Announcing its financial results for the nine months to 30 September, the reinsurance giant revealed it made a smaller than expected profit of €85m (£53m) in the period, thanks to that third quarter loss.
Forecasting it would end the year in profit, chairman Hans-Jürgen Schinzler said: "The claims burdens from the event of 11 September, other major losses and the still unsatisfactory situation on the capital markets will certainly have a heavy impact on our income statement for 2001."
The company maintained its loss estimate resulting from the 11 September attacks at €2.1bn (£1.3bn).

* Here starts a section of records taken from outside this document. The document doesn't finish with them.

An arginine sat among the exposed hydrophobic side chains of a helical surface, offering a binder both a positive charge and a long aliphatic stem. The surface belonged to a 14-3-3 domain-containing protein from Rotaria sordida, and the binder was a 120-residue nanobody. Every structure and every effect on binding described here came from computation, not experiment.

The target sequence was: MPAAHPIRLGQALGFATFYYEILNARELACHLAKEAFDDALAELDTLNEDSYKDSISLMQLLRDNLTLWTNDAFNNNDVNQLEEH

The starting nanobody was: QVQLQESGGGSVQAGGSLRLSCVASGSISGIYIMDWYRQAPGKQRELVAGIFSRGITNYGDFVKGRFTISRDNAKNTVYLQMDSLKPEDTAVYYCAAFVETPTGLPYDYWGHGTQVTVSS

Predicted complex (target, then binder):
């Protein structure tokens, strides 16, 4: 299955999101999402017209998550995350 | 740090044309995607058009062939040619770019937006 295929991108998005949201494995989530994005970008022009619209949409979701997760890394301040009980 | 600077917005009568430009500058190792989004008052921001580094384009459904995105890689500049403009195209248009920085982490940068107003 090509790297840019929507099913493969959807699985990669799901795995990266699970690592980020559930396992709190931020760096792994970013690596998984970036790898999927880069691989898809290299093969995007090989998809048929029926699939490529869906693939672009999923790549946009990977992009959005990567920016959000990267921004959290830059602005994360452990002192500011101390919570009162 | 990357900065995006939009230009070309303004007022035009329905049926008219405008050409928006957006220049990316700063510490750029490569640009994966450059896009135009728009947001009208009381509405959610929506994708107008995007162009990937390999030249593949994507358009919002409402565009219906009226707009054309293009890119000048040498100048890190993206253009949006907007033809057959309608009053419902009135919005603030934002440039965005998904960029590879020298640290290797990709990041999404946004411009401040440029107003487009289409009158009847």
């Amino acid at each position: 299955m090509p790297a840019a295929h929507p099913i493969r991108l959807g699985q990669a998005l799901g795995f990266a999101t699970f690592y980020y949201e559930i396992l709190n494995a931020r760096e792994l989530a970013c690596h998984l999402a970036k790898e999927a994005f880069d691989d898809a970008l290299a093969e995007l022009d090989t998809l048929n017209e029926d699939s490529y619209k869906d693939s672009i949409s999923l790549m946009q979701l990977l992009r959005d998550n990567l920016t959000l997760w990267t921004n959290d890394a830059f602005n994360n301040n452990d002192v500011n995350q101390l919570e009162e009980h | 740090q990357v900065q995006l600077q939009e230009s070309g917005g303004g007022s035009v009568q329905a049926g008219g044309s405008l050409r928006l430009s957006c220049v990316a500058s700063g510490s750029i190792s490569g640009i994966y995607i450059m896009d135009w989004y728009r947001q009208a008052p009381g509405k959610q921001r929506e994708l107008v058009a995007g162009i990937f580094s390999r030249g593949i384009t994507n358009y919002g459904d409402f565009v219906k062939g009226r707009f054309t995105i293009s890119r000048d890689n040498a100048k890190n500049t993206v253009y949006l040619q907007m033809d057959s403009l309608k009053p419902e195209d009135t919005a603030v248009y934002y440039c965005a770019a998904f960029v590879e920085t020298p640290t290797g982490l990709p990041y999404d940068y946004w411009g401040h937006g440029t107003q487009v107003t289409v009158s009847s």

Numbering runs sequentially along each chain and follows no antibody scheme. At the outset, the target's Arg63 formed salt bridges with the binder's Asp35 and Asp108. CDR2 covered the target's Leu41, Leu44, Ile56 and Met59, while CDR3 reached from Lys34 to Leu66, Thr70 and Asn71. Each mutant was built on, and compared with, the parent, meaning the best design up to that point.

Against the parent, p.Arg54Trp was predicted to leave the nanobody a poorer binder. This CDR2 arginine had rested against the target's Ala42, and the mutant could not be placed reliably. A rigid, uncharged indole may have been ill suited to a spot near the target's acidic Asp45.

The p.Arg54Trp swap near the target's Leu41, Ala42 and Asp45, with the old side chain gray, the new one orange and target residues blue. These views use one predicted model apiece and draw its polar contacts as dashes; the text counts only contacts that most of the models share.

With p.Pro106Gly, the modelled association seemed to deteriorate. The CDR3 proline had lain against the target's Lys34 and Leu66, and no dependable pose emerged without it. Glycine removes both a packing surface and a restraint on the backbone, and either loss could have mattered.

The company's market capitalisation crashed by €13bn (£8bn) less than 24 hours after the terrorist atrocity.
In its reinsurance business, the combined ratio rose to 179.6% in the third quarter, mainly as a result of the losses sustained in the US.
It aims to pay a dividend of €1.25 (78p).

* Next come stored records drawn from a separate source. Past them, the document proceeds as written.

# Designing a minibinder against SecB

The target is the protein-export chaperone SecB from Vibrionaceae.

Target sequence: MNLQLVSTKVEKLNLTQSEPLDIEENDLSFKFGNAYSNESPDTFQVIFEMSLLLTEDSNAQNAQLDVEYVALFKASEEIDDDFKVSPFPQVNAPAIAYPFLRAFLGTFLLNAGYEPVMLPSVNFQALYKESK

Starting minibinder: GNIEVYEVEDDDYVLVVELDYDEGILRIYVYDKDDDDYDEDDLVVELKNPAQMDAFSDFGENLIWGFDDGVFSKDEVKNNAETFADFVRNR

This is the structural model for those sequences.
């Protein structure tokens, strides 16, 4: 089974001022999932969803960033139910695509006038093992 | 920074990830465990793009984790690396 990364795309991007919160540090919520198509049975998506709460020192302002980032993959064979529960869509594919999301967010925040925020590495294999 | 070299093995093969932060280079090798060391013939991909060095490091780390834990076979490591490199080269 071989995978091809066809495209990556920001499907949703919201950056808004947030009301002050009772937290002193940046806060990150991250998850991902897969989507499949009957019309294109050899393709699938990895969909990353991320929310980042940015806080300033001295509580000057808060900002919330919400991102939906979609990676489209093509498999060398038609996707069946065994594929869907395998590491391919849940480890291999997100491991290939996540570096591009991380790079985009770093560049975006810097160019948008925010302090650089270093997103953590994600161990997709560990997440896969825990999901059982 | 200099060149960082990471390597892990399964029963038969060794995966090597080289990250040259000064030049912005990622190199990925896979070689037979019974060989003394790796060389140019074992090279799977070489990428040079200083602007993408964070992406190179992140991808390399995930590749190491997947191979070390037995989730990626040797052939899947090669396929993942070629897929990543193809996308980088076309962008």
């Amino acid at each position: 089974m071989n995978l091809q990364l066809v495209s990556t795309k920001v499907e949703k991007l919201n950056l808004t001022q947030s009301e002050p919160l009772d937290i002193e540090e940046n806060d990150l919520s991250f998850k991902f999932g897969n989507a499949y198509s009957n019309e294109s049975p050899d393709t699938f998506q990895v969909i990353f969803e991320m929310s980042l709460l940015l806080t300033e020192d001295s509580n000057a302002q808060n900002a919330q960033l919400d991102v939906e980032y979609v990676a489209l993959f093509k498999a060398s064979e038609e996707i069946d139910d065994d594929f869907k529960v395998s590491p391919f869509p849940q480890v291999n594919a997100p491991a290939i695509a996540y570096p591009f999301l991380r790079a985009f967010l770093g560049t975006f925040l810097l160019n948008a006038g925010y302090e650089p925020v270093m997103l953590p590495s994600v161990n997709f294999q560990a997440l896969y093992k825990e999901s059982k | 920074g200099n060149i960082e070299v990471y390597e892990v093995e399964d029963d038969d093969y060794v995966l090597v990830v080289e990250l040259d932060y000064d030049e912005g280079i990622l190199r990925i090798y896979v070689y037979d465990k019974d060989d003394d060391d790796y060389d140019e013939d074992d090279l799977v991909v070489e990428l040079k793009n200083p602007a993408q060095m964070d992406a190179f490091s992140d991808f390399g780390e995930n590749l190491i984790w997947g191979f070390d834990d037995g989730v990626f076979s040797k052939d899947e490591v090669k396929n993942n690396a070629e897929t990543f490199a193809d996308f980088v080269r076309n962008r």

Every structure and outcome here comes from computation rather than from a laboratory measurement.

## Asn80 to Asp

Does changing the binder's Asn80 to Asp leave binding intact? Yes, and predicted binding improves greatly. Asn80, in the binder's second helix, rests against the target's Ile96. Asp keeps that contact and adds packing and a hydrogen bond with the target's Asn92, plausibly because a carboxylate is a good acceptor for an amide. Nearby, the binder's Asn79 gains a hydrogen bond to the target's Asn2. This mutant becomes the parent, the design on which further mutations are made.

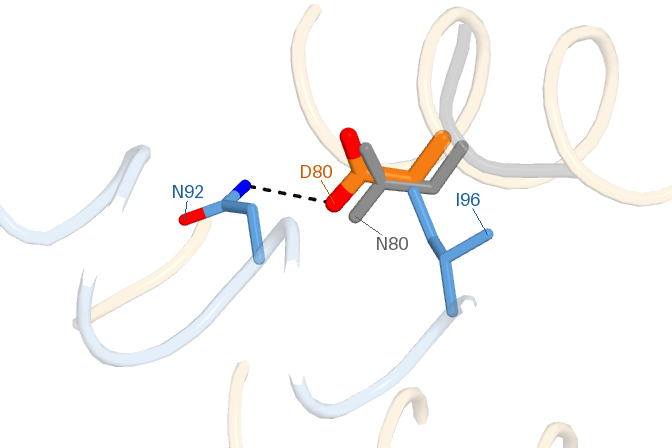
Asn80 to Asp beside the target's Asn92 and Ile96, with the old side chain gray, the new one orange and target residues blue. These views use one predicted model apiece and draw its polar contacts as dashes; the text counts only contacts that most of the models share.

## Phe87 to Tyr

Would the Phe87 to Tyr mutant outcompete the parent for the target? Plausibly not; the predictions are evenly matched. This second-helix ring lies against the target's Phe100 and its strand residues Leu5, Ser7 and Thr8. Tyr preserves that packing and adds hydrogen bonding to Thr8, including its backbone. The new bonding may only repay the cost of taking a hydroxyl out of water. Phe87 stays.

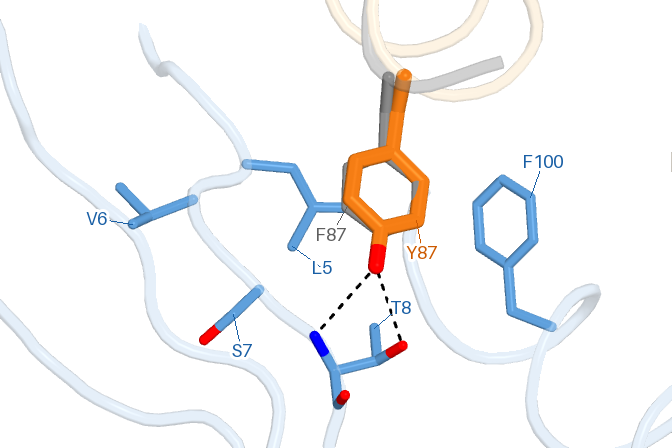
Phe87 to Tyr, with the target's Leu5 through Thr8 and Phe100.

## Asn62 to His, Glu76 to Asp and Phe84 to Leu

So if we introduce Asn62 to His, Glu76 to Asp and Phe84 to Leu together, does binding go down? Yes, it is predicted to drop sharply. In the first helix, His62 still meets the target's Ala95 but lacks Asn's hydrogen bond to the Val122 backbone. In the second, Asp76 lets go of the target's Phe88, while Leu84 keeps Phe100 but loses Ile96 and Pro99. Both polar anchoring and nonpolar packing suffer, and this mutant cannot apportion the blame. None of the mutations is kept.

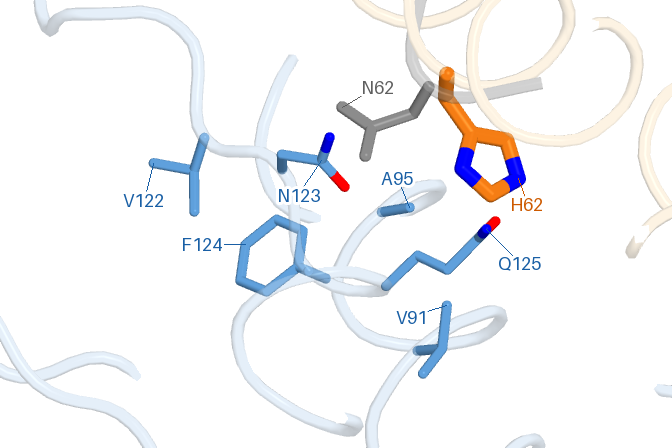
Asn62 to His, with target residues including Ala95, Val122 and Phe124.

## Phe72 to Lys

Munich Re's share price rose 2.5% to €294.19 (£183.3) in morning trading.
Within reinsurance, gross written premiums in the third quarter increased to €5.4bn (£3.4bn), a rise of 22.9% compared to the same period last year.
In the first nine months of the year, reinsurance premium income rose by 18.4% to €15.5bn (£9.7bn) compared to €13.1bn (£8.2bn) in the same period last year.
The strongest growth in reinsurance was within the life and health sectors.
In property and casualty reinsurance, the company recorded premium growth of 18.2% to €3.9bn (£2.4bn) from €3.3bn (£2.1bn) in the third quarter. Over the nine months, gross premiums in the sub-sector grew by 12.2% to €10.9bn (£6.8bn) from €9.7bn (£6bn).